Has the work that has been undertaken so far raised any good points concerning a more holistic approach that brings together the public, private and voluntary sectors?
You are right to point to the potential for structural barriers. Earlier this week, I said that we would invite all the local government leaders to identify structural barriers that stop them getting their job done. I cited examples such as the provision of breakfast clubs and other aspects of the social inclusion agenda where they felt that they could contribute. We have now sent out that invitation.
I want to raise an issue with which we have wrestled, about the relationship involving the Scottish Parliament, this committee, the Executive and local government. One of the difficulties with the establishment of the Scottish Parliament is that power might be sucked up from a local to national level. It is ironic that, as we scrutinise local government and take into account the views of the Scottish Executive and the McIntosh commission, the people who are delivering at local level work in local councils, and much of the work that comes to us as constituency MSPs is about local services. How can we allay some local authorities' fears about our scrutiny role—with the introduction of the advisory panel and with visits from this committee and various other groups—and tell them that it does not mean that we are necessarily sitting in judgment of them, but that we are working with them to deliver the most effective services?
Furthermore, on the advisory panel and the issue of evaluation, how will you deal with a local council that receives advice, but which does not necessarily want to take that advice on board?
I will take those two questions together, as I think the point raised in the latter illustrates the problem of not having in place the relationship raised in the former.
I reviewed the McIntosh recommendations yesterday. It seems to me that the first two—on the joint agreement, or covenant, between the Parliament and the councils and on the joint standing conference—are among the most genuinely thorny, and I look to the committee to take a lead on those two areas.
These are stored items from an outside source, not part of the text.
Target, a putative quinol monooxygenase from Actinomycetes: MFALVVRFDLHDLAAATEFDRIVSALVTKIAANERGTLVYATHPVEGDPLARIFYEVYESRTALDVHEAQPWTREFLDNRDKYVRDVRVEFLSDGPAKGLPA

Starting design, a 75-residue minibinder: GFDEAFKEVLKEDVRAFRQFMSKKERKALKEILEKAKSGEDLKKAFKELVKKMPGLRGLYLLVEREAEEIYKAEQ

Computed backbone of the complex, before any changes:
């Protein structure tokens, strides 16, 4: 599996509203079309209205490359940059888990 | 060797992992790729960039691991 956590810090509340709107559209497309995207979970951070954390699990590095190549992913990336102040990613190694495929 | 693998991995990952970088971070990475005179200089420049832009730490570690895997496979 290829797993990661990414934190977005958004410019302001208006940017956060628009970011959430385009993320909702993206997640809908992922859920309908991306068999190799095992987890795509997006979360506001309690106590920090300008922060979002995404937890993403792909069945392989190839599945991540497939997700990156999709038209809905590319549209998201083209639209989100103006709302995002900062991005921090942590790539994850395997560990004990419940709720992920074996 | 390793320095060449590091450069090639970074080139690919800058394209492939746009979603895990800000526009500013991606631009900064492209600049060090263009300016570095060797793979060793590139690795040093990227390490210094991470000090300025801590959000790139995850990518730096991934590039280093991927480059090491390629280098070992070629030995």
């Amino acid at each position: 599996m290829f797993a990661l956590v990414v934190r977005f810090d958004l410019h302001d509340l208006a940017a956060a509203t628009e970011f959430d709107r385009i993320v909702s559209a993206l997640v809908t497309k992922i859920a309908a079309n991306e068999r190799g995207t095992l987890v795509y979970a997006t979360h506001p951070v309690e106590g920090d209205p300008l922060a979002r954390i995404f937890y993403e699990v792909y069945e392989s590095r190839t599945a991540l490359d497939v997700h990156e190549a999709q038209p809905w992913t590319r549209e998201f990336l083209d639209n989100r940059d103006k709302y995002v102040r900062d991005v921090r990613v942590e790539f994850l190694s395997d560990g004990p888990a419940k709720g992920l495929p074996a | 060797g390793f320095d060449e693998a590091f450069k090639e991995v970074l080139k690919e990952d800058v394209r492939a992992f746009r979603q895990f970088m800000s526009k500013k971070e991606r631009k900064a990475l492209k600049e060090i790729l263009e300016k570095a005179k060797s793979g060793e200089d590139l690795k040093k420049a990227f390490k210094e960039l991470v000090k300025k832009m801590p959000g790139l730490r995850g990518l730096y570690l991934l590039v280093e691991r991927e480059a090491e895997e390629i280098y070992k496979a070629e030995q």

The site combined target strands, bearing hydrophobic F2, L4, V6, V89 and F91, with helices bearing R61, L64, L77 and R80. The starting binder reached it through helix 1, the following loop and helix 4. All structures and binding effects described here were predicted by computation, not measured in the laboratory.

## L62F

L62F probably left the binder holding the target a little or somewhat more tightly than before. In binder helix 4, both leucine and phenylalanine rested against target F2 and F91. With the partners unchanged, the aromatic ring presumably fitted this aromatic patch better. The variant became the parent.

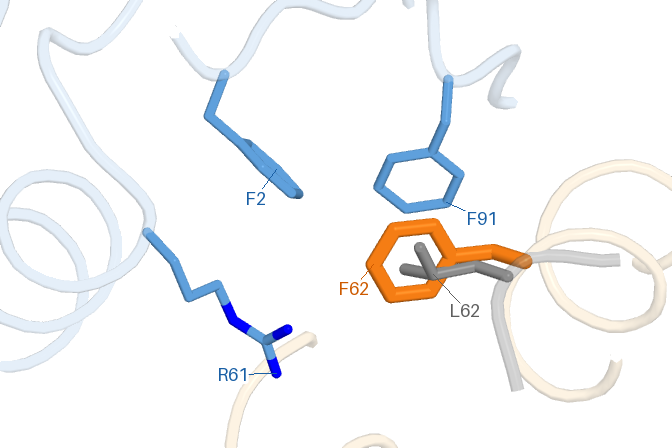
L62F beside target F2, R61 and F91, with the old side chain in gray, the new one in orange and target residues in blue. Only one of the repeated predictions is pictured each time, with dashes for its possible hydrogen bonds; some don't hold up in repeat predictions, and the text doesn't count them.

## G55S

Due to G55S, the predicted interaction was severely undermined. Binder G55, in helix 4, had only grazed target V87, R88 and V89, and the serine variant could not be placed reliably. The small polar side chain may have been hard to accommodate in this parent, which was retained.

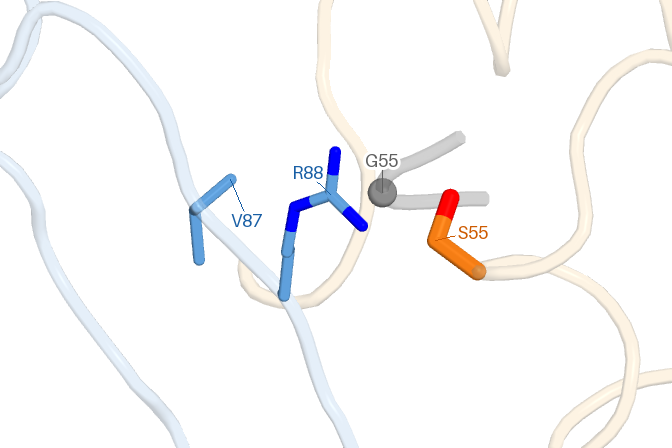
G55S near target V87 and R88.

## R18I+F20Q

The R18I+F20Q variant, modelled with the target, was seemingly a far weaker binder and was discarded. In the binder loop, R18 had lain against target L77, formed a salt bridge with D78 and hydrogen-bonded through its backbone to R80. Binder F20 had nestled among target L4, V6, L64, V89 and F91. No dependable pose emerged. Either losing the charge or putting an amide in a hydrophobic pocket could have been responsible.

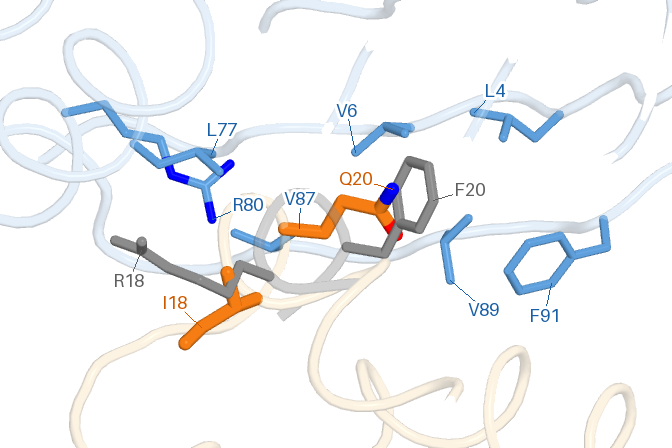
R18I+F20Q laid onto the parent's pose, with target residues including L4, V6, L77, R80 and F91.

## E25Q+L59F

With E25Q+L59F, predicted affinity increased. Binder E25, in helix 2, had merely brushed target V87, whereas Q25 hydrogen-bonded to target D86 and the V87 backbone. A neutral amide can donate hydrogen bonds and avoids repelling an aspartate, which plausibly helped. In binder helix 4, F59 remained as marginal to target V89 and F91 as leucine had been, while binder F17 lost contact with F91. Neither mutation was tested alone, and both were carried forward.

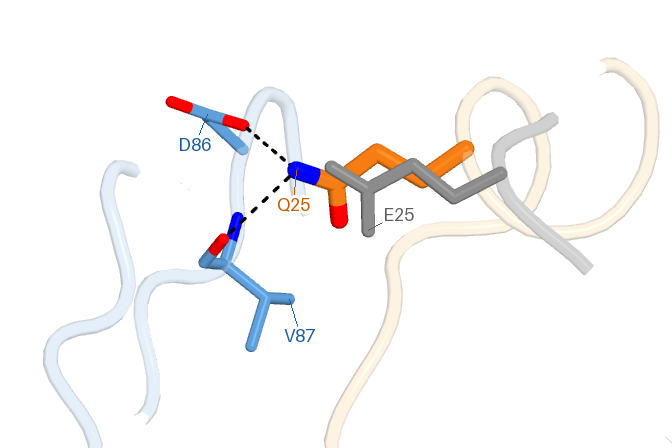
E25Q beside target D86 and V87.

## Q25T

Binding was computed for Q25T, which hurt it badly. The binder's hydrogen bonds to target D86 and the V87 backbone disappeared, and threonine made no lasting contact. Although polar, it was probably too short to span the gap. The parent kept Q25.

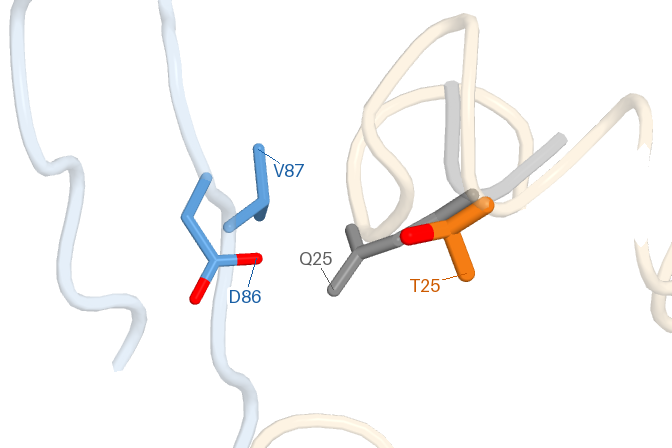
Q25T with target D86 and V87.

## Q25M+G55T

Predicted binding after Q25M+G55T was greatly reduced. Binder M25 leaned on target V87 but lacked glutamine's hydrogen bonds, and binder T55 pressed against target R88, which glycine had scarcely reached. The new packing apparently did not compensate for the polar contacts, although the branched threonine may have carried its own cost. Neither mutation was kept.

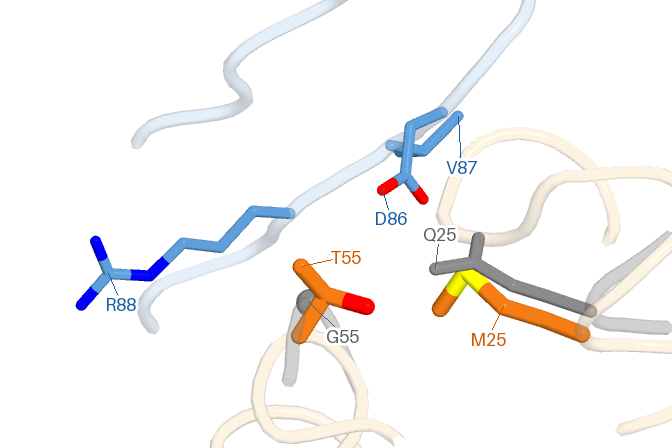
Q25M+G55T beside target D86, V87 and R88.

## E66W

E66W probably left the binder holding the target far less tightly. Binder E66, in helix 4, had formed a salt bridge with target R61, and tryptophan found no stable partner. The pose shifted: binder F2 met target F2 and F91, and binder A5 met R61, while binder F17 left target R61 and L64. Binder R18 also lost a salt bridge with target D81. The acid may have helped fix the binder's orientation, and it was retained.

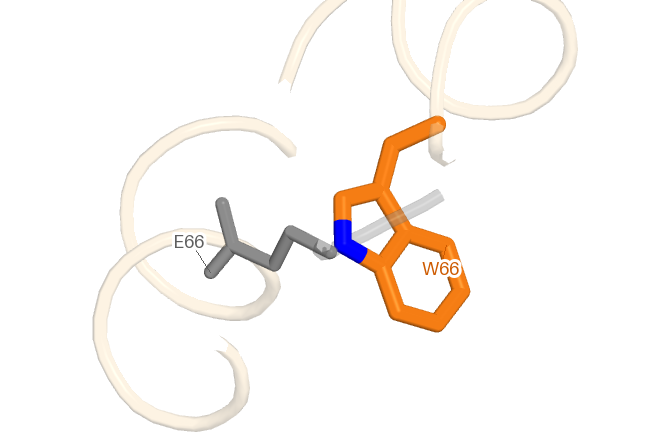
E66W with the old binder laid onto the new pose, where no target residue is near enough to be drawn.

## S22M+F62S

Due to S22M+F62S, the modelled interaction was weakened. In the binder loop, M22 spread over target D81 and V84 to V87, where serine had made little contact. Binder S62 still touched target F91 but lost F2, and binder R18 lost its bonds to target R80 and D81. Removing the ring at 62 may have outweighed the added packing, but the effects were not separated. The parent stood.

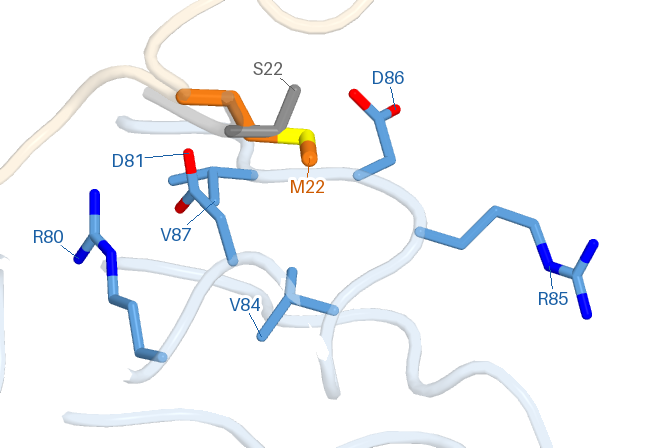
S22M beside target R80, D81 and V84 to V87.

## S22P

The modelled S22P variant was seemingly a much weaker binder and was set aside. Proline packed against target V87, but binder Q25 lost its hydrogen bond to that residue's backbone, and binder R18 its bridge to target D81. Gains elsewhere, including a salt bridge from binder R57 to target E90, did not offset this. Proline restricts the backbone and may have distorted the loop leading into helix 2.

We would have a headless wonder if we responded to the detailed specifics of McIntosh that we have put into the consultation paper without trying to resolve the big issues of constitutional structures. The recommendations were made in the spirit of the convention—they are an invitation to create a relationship between the Parliament and local government in which the Executive does not feature.
Frank McAveety and I will have a view on whether, should we go ahead and set up a joint conference, it might be better to have the Executive at the table, as that would allow for a tripartite dialogue. However, such action is further down the road. The committee should form a view first as to how to structure that relationship. I realise that that is not easy. We are still driven by the Westminster system—we have select committees that have scrutiny elements to them. Members scrutinise in forums such as this, which does not allow for a round-table discussion. People from the Convention of Scottish Local Authorities are still questioning the essential character of the covenant and the joint conference. I would be anxious to be part of those deliberations at a much later stage, when they begin to take shape.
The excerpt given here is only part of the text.